TIfosi Scavolini Pesaro 2' di lettura 30/05/2012 - "L’occhio del tifoso" è salito sul pullman che ha organizzato la “Vecchia Guardia” ed ha assistito alla prima semifinale in cui la Scavo ha dovuto cedere il passo all’Armani Milano (84 –75). La trasferta è durata 12 ore (partenza ore 15 rientro ore 03); questa è la cronaca di quello che hanno vissuto i 42 tifosi del drappello biancorosso.

Il clima goliardico del pullman è alimentato dagli organizzatori Mirco (Scardacchia), Maurizio (Crapa) e Roberto (ballerino di flamenco). Viene diffusa musica country mentre i tifosi scaldano le ugole provando il repertorio dei cori.

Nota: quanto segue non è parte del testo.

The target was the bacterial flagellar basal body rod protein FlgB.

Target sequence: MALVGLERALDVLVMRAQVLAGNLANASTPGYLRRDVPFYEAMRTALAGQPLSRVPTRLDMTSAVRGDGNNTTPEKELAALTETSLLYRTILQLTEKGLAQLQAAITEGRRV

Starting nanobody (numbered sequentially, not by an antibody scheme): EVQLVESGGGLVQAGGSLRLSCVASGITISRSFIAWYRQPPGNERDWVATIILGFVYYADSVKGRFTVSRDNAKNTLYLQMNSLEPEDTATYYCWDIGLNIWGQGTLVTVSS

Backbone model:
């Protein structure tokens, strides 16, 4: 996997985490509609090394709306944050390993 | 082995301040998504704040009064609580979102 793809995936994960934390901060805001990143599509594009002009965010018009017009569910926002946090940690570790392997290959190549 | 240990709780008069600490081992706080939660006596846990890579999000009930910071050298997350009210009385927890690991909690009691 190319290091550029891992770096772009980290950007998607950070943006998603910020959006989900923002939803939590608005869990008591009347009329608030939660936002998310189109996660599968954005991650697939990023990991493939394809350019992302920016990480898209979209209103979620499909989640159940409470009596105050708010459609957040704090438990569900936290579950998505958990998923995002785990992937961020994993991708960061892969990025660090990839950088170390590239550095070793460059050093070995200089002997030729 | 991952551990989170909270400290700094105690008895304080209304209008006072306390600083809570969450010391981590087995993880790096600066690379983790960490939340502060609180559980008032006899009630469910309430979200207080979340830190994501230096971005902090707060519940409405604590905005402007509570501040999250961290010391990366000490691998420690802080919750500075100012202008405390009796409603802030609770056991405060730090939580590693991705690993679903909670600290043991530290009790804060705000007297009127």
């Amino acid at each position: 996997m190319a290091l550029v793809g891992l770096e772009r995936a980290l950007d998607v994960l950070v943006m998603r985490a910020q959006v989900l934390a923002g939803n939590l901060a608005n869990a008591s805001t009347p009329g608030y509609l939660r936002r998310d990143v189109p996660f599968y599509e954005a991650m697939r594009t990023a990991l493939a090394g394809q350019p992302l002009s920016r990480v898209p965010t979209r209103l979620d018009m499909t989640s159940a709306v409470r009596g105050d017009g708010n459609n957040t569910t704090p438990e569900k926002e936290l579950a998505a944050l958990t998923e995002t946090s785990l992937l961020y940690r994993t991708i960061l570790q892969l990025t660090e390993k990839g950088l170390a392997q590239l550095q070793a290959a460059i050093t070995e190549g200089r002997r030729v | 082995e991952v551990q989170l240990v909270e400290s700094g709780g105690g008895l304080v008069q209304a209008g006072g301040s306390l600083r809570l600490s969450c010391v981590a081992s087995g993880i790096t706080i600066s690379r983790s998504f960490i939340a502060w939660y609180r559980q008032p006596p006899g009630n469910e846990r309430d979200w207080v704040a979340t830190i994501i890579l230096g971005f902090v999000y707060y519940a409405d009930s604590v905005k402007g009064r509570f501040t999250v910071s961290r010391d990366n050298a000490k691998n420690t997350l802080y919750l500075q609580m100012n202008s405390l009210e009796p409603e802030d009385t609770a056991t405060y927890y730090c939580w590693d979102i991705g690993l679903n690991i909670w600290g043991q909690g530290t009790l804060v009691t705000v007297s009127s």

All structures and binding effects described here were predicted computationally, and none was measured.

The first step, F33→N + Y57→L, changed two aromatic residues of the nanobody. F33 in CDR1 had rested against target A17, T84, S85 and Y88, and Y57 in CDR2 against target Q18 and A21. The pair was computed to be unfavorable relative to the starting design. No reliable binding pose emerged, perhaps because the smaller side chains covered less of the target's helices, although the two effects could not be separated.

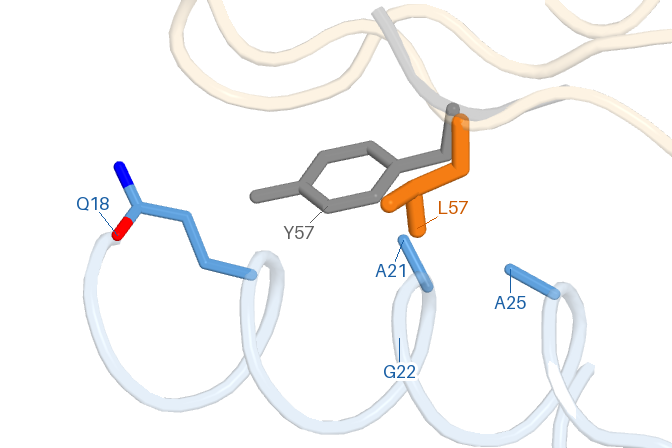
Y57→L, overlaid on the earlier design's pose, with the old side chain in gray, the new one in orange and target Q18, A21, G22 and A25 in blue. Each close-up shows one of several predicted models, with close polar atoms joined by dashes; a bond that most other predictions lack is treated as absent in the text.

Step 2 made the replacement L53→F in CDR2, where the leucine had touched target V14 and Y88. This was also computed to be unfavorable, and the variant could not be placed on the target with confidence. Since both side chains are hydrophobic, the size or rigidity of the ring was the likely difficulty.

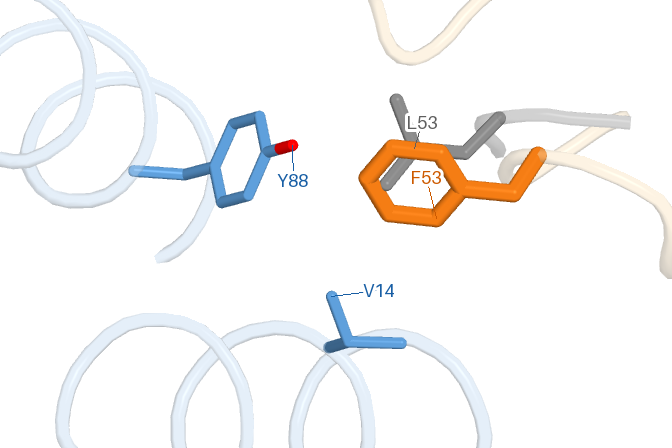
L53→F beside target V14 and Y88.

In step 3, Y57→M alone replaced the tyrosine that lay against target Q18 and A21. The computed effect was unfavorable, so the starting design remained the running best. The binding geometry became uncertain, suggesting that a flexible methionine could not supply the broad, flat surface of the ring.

Giunti al Mediolanum Forum di Assago la piccola avanguardia pesarese viene scortata dai carabinieri nel proprio settore; quelli dell’Inferno non sono ancora arrivati. Sul biglietto di ingresso dell’EA7 Emporio Armani c’è stampigliato “guest” ma gli ospiti vengono accolti nell’ultimo anello del palazzetto dove, comunque, sono pronti a scatenare l’inferno.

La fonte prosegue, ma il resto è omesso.